I am grateful beyond words for each and every one of them.

And I try always to remember their patience with me when I lashed out at them.

As I did. A lot!


I was told to just "keep coming back," and then was given more service work to do so that I had to!


Bill W said: Honesty with ourselves and others gets us sober, but it is tolerance that keeps us that way. 


Our AA literature tells us over and over that we MUST give away our sobriety to the still suffering alcoholic to stay sober ourselves. Absolutely nothing can relieve our depression and self-centeredness as effectively as reaching out to another alcoholic. We help them and, in so doing, help ourselves. 


Doubt it? Try it!


Meetings are not eight hour sessions. Most of them are just one hour long. We can sit through an hour even when we're tired, or feeling unwellish, because our presence there is enough to encourage others. We don't even have to talk.


We go to our meetings whether we "feel" like going or not. We go to help the people in those meetings and, in so doing, we help ourselves. 


It's not all about us! Our first step in AA doesn't say "I" - it says "WE." 

We admitted we were powerless over alcohol!  


AA is a program for all of us. It takes a team effort to keep us all sober. All the prayer and meditation in the world will not help us unless they are accompanied by action.


Mary Z, my first sponsor, sponsored me into many service opportunities, including sponsoring others. She told me that once I had gone through all 12 steps with her I was better qualified to sponsor a newcomer than she was, because my memory of the nightmare drinking they were escaping was fresher than hers. 

 

So I sponsored others very early in my own recovery and some of those women are still sober today. I made mistakes of course, some sponsees drank again, some took advantage of me, I got frustrated, I worried, I felt inadequate, but I did it.

And I'm glad I did it, because - with practice - I got better at it.

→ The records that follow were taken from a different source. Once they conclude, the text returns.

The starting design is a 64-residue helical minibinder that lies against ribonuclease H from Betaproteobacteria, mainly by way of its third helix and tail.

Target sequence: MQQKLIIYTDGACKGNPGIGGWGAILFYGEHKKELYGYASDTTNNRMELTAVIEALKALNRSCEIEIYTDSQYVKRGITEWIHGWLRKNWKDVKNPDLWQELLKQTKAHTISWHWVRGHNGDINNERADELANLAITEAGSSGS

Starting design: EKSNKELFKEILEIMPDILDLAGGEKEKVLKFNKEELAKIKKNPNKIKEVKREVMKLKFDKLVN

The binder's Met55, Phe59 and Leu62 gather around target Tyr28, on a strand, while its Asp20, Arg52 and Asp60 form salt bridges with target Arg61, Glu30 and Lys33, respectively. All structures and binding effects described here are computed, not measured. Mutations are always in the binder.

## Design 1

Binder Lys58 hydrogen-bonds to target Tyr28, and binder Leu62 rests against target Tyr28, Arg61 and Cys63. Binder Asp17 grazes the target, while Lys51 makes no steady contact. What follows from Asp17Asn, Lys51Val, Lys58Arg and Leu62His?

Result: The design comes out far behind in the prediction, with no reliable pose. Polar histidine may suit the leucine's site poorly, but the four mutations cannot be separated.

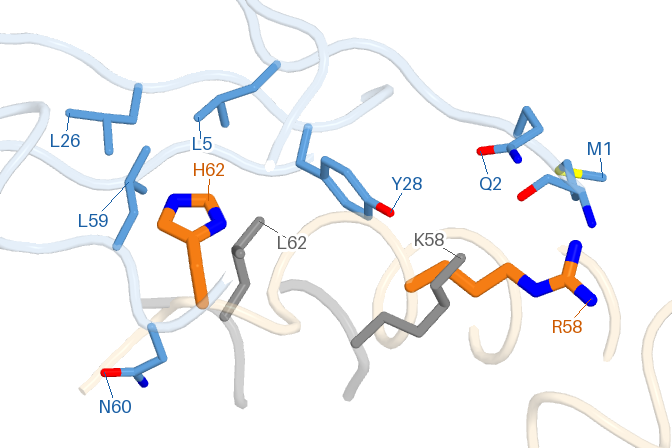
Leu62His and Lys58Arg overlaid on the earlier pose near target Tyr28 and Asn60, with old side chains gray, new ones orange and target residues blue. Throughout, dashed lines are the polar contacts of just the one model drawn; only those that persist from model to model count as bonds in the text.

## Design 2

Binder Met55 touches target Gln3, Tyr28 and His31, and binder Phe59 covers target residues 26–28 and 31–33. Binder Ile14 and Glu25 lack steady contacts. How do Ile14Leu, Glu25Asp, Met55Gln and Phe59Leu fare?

We all do. We learn by doing-the-doing, not by thinking! 


All of us have something to offer AA. Finding where our talents can best be used is part of our recovery. We don't do everything. Nor do we let ourselves cop resentments and burn out. But we do what we can, where we can, and we encourage others to do the same. 


Service work includes everything from unlocking the meeting room door to cleaning up afterwards. We chair, share, and hold office. In Zoom meetings we open early, greet arrivals and shut it down afterwards.


We hold positions outside of our home group, too, like hot-line phone service where we make ourselves available to answer queries on AA recovery.

Our home group can carry the message into treatment centers or prisons.

We can leave AA brochures and other AA information in places like our doctor's office, the local coffee shop, or in a neighbor's mailbox.

Active members of AA help others get to meetings, call and check on people, send emails offering AA messages, and in general take time to encourage one another. 


Doing all the above helps us to stay sober while we ourselves are learning to become better people. 


Sober living is an adventure which, compared to our grim and lonely drinking years, offers us friendship, excitement, joy and purpose.


Our Big Book describes it like this:


Life will take on a new meaning. To watch people recover, to see them help others, to watch loneliness vanish, to see a fellowship grow up about you, to have a host of friends - this is an experience you must not miss. We know you will not want to miss it. Frequent contact with newcomers and with each other is the bright spot of our lives.


Not being active in AA puts our sobriety at risk. 


As Mel B., a member in the states, said:  Recovering from alcoholism is like getting a gunshot wound. You can recover from it, but it does NOT make you bulletproof.


We're never bulletproof, but we can armour ourselves by extending the hand of AA where needed. Service work is not hard duty, it is the doorway to happiness.


Recovery allows us the opportunity to gain spiritual understanding at our own sober pace. The learning is never over. Every sober day is brand new and there's no need to rush our One Day at a Time journey. 


Or, as I like to call it - SLOW-briety.